> _Task statement_: Look below and pull out each line with the word "QVQLQESGGGLVQAGGSLRLSCAASGRVSDISLMGWFRKAPGKEREFVAAILLSIDRIYYADSVKGRFAFSRDNAKNTVYLQMNSLKPEDTAVYYCVAMDISKSLSLSSSAFTYWGQGTQVTVSS".

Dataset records
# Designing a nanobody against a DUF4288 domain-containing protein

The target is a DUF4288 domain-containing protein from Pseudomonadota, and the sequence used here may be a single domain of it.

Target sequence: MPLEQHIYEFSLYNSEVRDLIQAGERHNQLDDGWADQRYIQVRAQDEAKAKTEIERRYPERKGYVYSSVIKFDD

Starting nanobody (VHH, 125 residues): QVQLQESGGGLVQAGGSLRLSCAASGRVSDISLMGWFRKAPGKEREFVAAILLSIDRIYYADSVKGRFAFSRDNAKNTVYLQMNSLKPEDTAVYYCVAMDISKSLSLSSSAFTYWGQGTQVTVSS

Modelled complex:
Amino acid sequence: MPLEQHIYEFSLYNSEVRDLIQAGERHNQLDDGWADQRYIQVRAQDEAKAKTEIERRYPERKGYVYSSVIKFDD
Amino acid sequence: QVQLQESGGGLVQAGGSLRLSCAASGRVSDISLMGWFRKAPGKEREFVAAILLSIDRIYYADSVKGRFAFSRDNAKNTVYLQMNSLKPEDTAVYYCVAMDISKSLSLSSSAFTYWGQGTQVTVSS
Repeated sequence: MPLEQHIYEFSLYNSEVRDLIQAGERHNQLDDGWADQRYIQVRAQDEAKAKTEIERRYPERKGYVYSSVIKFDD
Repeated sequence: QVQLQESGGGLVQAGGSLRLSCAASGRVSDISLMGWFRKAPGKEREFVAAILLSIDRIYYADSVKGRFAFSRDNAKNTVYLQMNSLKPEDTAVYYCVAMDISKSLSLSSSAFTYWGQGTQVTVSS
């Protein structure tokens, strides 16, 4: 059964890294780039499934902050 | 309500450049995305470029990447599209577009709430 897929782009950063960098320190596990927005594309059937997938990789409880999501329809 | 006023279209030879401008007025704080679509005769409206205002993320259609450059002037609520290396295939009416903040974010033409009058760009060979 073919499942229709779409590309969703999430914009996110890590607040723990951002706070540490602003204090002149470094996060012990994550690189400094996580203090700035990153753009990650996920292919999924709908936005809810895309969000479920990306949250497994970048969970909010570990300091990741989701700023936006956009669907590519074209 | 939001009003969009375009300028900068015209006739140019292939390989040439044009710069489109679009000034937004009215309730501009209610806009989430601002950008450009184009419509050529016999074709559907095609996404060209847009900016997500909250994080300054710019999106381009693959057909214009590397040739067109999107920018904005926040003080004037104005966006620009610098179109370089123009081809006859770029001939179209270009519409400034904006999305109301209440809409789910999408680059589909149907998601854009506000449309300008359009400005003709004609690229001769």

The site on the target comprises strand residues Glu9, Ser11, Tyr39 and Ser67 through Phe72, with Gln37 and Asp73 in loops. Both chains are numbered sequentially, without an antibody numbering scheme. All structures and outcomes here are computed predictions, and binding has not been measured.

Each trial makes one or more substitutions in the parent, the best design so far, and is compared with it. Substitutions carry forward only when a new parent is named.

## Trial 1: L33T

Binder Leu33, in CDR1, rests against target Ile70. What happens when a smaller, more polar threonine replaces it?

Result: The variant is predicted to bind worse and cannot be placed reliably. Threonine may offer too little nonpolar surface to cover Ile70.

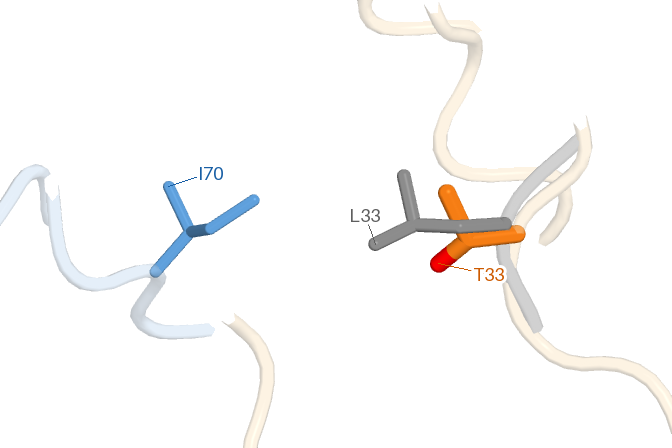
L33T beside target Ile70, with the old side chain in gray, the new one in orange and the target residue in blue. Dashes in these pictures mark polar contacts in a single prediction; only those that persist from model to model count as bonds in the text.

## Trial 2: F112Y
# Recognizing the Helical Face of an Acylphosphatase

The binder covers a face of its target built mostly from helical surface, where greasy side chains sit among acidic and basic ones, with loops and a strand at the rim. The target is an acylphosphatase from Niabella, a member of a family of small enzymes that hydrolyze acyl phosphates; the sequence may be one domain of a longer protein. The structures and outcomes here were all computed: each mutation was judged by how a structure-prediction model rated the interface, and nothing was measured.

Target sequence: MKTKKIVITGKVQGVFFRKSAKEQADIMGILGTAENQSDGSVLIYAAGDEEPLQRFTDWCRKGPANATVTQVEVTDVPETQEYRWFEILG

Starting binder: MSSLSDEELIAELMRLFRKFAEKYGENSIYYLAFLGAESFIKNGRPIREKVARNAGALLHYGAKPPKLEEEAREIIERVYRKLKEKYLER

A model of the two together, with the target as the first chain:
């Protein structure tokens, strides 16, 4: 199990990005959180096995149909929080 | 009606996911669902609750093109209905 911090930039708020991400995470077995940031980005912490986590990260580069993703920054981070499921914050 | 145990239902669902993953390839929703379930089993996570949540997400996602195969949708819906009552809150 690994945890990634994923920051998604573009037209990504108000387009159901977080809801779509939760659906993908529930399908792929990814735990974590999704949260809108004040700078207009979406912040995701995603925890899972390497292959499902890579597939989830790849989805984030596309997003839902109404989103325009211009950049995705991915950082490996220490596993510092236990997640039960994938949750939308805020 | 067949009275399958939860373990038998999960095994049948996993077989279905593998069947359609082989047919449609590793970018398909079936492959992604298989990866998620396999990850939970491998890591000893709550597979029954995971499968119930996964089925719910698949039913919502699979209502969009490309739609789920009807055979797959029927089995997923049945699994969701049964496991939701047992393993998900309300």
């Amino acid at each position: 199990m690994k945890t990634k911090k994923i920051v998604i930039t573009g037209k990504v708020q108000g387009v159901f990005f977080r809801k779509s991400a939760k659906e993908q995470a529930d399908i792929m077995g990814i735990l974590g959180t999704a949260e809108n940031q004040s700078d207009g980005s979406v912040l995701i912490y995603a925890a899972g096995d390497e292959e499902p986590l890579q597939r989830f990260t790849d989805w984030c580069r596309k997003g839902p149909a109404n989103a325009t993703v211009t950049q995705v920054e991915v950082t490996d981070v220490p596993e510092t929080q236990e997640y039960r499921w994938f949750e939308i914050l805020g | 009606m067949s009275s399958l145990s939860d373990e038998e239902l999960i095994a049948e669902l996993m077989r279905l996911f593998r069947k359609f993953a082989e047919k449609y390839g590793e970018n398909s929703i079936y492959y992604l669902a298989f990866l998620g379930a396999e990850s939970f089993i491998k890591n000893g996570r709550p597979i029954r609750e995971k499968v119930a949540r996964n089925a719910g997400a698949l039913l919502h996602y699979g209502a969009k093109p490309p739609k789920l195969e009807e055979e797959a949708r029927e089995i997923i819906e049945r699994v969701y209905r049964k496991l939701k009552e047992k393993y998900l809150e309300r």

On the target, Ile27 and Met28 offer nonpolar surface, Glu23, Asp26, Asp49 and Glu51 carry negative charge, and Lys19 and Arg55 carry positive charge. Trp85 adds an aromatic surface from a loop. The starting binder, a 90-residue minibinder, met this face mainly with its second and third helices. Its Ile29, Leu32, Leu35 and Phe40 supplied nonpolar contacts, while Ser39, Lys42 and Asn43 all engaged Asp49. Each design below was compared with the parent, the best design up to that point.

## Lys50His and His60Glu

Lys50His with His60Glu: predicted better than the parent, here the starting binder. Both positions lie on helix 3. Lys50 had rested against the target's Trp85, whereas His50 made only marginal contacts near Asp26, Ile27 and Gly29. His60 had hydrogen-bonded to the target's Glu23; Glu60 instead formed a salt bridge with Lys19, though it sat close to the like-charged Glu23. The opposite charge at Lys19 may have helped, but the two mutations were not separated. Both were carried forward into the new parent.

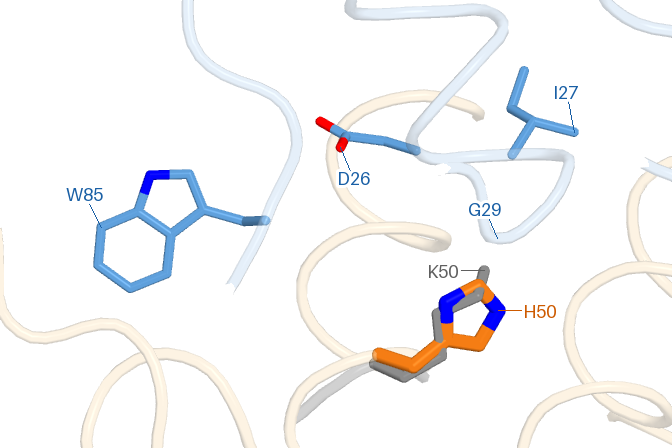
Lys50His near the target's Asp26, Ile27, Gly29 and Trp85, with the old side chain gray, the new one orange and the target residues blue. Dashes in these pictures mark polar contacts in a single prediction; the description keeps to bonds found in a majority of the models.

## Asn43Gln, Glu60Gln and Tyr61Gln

> _Answer space_:
Starting nanobody (VHH, 125 residues): QVQLQESGGGLVQAGGSLRLSCAASGRVSDISLMGWFRKAPGKEREFVAAILLSIDRIYYADSVKGRFAFSRDNAKNTVYLQMNSLKPEDTAVYYCVAMDISKSLSLSSSAFTYWGQGTQVTVSS
Amino acid sequence: QVQLQESGGGLVQAGGSLRLSCAASGRVSDISLMGWFRKAPGKEREFVAAILLSIDRIYYADSVKGRFAFSRDNAKNTVYLQMNSLKPEDTAVYYCVAMDISKSLSLSSSAFTYWGQGTQVTVSS
Repeated sequence: QVQLQESGGGLVQAGGSLRLSCAASGRVSDISLMGWFRKAPGKEREFVAAILLSIDRIYYADSVKGRFAFSRDNAKNTVYLQMNSLKPEDTAVYYCVAMDISKSLSLSSSAFTYWGQGTQVTVSS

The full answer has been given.